Personal information
- Full name: Nicholas Anthony Carter
- Born: 29 September 1978 (age 47) Truro, Cornwall, England
- Batting: Right-handed
- Bowling: Right-arm medium

Domestic team information
- 1997–2003: Cornwall

Career statistics
| Competition | LA |
| Matches | 2 |
| Runs scored | 10 |
| Batting average | – |
| 100s/50s | –/– |
| Top score | 10* |
| Balls bowled | 104 |
| Wickets | 3 |
| Bowling average | 22.00 |
| 5 wickets in innings | – |
| 10 wickets in match | – |
| Best bowling | 2/21 |
| Catches/stumpings | –/– |
- Source: Cricinfo, 17 October 2010

= Nicholas Carter (cricketer) =

English cricketer

Nicholas Anthony Carter (born 29 September 1978) is a former English cricketer. Carter was a right-handed batsman who bowled right-arm medium pace. He was born at Truro, Cornwall.

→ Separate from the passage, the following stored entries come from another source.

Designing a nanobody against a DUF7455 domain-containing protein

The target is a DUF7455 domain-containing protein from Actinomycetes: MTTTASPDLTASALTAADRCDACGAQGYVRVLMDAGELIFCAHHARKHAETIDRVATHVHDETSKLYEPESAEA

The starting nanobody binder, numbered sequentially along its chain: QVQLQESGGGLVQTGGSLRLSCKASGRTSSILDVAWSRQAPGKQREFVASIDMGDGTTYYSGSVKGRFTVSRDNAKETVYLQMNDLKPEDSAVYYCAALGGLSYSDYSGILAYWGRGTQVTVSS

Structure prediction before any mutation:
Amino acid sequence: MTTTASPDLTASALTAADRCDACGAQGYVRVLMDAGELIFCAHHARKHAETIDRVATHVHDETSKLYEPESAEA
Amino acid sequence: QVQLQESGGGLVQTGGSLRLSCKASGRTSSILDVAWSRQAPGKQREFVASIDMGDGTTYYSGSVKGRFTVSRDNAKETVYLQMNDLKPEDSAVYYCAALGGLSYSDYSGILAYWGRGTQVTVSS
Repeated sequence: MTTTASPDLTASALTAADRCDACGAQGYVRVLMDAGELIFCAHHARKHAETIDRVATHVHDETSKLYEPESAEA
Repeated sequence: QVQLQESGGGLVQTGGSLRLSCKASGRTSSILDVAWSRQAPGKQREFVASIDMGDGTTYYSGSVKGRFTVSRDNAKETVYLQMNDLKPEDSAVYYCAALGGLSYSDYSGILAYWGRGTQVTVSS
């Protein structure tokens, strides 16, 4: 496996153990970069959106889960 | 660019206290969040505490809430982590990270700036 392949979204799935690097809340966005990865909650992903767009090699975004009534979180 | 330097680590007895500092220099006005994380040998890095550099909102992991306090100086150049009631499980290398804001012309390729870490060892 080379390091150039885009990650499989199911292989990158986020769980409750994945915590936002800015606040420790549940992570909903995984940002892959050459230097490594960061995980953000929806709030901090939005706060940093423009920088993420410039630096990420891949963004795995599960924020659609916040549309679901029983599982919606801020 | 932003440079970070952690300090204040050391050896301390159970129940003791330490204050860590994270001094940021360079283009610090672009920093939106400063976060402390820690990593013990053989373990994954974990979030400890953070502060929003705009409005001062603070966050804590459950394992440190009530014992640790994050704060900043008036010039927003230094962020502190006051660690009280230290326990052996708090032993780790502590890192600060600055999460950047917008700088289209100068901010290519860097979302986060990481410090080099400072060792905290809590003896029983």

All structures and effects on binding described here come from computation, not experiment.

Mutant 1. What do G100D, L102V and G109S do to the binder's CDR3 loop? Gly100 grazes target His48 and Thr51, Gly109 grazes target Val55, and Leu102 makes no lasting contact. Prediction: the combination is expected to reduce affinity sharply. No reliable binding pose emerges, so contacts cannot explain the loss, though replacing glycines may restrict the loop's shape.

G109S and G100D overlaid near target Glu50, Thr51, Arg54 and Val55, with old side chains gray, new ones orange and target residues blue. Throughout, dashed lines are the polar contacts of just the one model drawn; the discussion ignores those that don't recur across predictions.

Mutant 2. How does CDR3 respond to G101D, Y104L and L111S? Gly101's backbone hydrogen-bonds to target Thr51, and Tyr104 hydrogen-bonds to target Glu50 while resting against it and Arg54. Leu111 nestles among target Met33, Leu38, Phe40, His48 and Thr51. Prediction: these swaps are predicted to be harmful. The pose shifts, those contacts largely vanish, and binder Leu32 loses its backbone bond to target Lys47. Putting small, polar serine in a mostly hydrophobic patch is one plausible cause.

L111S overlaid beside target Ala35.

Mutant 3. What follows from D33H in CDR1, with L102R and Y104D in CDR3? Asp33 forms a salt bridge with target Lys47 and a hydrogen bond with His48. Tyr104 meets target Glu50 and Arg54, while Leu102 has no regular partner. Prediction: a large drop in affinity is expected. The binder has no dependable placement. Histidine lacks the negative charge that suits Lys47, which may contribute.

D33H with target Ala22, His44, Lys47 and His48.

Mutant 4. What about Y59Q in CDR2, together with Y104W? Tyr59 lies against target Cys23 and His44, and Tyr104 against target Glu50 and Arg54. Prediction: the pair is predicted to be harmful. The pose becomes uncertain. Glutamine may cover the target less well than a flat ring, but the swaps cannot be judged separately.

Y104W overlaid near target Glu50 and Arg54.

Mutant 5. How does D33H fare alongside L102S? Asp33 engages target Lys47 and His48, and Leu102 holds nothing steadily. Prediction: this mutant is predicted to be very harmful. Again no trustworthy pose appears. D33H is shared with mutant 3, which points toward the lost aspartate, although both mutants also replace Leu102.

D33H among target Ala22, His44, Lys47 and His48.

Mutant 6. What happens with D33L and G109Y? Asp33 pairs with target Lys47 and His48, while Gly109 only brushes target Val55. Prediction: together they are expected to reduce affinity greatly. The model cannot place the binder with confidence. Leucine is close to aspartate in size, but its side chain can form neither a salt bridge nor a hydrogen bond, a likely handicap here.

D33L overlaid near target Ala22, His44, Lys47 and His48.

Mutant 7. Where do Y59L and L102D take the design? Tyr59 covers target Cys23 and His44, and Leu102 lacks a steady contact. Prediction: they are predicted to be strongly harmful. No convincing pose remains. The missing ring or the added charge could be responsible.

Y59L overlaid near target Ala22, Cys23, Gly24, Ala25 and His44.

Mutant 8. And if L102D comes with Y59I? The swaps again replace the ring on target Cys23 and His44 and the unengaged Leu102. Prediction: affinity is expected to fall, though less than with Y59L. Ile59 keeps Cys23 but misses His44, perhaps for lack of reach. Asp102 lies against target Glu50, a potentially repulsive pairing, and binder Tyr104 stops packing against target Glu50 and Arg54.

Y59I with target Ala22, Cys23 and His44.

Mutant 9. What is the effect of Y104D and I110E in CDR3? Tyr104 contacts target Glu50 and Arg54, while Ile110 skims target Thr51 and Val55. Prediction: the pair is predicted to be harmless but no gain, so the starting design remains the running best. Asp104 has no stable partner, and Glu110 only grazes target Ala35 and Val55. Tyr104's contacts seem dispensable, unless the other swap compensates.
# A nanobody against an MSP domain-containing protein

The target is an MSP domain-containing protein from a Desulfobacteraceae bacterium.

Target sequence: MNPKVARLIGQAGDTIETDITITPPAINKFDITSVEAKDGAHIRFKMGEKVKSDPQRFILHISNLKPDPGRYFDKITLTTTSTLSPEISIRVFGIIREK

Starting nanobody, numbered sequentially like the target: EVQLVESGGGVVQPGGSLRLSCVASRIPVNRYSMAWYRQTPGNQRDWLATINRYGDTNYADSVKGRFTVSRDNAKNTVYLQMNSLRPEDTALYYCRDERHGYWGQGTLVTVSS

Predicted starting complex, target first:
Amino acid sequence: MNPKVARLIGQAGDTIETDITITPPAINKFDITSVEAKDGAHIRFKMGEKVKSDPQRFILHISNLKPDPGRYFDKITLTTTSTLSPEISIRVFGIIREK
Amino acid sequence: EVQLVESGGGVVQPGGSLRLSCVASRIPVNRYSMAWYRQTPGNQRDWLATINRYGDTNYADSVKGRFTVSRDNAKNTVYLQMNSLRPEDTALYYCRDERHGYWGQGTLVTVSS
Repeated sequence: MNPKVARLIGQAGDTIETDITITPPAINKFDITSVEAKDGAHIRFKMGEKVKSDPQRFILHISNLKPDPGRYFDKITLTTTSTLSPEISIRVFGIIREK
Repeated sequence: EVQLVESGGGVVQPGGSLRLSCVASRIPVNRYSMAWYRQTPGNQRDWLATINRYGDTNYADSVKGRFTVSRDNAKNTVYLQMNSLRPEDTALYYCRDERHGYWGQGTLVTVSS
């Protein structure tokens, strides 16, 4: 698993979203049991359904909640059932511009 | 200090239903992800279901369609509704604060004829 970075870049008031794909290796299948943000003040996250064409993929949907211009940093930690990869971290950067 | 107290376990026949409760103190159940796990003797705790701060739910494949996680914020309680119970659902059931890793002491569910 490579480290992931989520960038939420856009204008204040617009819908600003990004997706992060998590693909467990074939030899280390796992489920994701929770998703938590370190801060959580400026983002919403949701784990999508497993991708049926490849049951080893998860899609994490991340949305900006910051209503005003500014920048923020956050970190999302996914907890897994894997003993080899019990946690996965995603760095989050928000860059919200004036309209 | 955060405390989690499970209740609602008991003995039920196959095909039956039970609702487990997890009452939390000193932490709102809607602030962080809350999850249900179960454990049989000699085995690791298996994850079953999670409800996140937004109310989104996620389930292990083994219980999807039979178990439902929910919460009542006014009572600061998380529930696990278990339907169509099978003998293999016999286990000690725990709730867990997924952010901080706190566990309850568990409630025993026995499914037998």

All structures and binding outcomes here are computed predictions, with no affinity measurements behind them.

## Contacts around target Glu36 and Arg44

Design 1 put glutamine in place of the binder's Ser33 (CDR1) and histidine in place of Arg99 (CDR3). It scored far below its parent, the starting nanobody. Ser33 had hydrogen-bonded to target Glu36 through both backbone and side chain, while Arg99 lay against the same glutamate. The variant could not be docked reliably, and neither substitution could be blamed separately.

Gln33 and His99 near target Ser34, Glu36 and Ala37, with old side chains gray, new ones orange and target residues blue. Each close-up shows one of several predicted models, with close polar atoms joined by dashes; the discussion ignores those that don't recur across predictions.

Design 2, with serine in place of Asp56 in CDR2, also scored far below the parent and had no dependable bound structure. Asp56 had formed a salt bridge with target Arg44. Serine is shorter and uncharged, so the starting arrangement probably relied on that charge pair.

Carter made his Minor Counties Championship debut for Cornwall in 1997 against Cheshire. From 1997 to 2002, he represented the county in 4 Minor Counties Championship matches, the last of which came against Wales Minor Counties. Carter also represented Cornwall in the MCCA Knockout Trophy. His debut in that competition came against Devon in 2002. From 2002 to 2003, he represented the county in 3 Trophy matches, the last of which came against Norfolk.

Carter also represented Cornwall in 2 List A matches. These came against the Somerset Cricket Board and Wales Minor Counties in the 1st and 2nd rounds respectively of the 2003 Cheltenham & Gloucester Trophy which were played in 2002. In his 2 List A matches, he scored 10 runs with a high score of 10* and with the ball he took 3 wickets at a bowling average of 22.00, with best figures of 2/21.